Девятнадцатилетнюю дочку московских учителей, мастера спорта по стрельбе из лука, пришедшую с подругой на какой-то дефицитный просмотр на «Мосфильме», в студийном буфете приметил звездный Родион Нахапетов, готовившийся к съемкам фильма по сценарию Виктора Розова «На край света» (1975). Случайная девушка чем-то – не иначе той самой подлинностью – так поразила его, что Нахапетов пошел на беспрецедентный шаг. Доверил «просто активной зрительнице», как Глаголева называла себя, главную роль провинциалки Симы, как репей прицепившейся к двоюродному брату, мечущемуся буквально «по шпалам, по шпалам, по шпалам» в поисках себя из одного конца страны в другой. И это при том, что Глаголева была, возможно, единственной советской девочкой, отвечавшей на сакраментальный вопрос «Девочка, хочешь сниматься в кино?» категорическим «нет»: ей хотелось стрелять из лука, и на съемочную площадку Нахапетов заманил ее чуть ли не обманом. Вскоре Глаголева и Нахапетов поженились, прожили вместе 15 лет: она сыграла в общей сложности в шести его фильмах.

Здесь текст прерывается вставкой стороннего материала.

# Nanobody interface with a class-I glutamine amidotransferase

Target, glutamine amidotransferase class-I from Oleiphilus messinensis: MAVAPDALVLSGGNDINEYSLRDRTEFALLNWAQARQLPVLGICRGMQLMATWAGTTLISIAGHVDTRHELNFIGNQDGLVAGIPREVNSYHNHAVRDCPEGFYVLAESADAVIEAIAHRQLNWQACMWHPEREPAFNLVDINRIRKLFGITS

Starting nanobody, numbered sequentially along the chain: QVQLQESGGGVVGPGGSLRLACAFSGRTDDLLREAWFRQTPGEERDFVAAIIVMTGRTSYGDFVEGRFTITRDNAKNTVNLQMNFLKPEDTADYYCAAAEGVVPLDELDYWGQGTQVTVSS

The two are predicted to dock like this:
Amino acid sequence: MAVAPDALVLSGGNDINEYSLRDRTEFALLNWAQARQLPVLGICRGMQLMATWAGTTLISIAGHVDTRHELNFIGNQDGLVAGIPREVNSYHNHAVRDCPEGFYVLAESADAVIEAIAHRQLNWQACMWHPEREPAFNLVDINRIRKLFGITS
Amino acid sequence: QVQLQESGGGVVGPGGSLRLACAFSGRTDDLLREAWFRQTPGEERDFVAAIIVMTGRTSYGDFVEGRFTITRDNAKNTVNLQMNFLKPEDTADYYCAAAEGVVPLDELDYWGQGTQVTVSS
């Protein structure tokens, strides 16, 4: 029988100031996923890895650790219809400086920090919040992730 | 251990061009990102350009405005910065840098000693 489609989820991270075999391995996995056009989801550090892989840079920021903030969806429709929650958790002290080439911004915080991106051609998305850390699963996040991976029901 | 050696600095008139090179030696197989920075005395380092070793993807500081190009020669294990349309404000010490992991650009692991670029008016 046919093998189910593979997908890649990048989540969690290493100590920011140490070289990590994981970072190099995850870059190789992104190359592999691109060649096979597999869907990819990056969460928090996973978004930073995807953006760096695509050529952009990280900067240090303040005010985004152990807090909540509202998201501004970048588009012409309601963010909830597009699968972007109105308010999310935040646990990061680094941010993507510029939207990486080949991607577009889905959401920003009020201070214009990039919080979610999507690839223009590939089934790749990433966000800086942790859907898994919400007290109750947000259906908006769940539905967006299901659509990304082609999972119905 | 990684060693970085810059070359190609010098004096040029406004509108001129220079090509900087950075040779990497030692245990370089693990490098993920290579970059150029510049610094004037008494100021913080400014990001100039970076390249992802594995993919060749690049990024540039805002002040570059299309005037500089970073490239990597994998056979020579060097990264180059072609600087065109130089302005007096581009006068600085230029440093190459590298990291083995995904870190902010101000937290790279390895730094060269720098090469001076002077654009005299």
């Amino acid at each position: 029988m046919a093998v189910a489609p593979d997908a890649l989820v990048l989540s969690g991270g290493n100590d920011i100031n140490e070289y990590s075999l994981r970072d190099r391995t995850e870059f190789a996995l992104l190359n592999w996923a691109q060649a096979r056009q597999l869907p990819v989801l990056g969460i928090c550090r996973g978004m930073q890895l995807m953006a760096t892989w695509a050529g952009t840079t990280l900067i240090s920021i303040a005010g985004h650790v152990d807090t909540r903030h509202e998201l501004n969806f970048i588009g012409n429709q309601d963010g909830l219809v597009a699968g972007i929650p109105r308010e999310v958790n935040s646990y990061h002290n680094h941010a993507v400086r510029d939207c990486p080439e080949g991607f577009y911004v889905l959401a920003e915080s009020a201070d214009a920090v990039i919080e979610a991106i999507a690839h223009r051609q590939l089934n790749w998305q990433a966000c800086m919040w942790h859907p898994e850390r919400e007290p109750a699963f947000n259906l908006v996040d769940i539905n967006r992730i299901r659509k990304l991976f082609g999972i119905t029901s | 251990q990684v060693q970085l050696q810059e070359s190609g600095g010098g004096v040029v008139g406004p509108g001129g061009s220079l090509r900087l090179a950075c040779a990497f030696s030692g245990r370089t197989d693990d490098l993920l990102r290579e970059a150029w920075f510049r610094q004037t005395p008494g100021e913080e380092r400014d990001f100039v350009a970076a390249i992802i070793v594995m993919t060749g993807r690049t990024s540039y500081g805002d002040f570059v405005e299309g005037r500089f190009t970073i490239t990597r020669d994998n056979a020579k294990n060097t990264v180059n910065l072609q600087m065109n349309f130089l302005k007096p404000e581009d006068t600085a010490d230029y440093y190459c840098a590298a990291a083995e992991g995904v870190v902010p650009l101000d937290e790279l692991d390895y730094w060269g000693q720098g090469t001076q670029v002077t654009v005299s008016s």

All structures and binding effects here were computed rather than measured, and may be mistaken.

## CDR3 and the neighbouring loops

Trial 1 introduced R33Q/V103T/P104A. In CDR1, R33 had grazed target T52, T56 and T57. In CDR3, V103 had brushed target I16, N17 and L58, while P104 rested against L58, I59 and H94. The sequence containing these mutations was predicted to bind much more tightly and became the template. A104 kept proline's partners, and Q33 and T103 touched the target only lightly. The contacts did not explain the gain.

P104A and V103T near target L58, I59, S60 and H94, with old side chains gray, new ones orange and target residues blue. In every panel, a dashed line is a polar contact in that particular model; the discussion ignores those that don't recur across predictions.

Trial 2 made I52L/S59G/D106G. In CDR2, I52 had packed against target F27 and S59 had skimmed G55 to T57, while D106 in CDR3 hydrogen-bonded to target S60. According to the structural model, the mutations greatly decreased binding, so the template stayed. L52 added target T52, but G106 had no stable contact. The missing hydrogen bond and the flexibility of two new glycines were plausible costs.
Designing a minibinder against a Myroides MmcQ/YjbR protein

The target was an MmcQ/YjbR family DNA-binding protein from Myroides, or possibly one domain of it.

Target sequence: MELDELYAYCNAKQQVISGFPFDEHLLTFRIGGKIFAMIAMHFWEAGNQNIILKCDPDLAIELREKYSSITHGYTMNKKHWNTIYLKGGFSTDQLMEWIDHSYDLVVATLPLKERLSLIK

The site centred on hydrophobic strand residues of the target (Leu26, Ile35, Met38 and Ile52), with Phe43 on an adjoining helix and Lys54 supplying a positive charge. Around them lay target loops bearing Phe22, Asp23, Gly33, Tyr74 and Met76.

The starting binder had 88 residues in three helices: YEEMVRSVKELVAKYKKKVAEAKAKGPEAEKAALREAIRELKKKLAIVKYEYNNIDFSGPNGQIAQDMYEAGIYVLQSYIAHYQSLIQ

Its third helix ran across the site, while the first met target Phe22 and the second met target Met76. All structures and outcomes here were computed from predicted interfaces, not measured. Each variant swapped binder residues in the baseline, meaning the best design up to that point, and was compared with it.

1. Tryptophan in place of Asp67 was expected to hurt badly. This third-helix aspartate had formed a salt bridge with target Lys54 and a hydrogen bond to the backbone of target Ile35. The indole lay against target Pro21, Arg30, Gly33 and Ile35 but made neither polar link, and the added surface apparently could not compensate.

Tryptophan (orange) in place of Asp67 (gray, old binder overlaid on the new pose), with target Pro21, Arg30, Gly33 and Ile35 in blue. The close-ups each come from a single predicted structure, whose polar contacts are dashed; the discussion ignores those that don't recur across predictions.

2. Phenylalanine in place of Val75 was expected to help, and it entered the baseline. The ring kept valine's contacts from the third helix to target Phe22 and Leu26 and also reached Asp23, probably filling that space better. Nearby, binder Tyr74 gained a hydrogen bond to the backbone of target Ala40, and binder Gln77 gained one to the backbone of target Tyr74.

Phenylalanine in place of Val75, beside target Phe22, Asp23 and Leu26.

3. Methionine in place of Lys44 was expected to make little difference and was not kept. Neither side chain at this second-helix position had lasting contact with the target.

Столь же беспрецедентно было и приглашение в Театр на Малой Бронной, которое сделал Глаголевой сам Анатолий Эфрос: в его фильме «В четверг и больше никогда» (1977) она сыграла девушку, живущую в заповеднике и беременную от циничного столичного гостя. Гостя играл Олег Даль, первый герой безгеройного времени, воплотивший распад, разложение, размывание моральных норм, на которых основывалась советская жизнь. Глаголева и/или ее героини категорически отказывались принимать безгеройную реальность. Она не рвалась на подвиг – которому действительно не всегда есть место в жизни, – но по умолчанию на подвиг в иных обстоятельствах была готова. Меж тем в реальности подвигом неумолимо становилась моральная принципиальность как таковая. В отказе от приятия такой реальности – смысл двух ее лучших фильмов, не случайно снятых мастерами «ленинградской школы», отличавшейся обостренной социальной чувствительностью.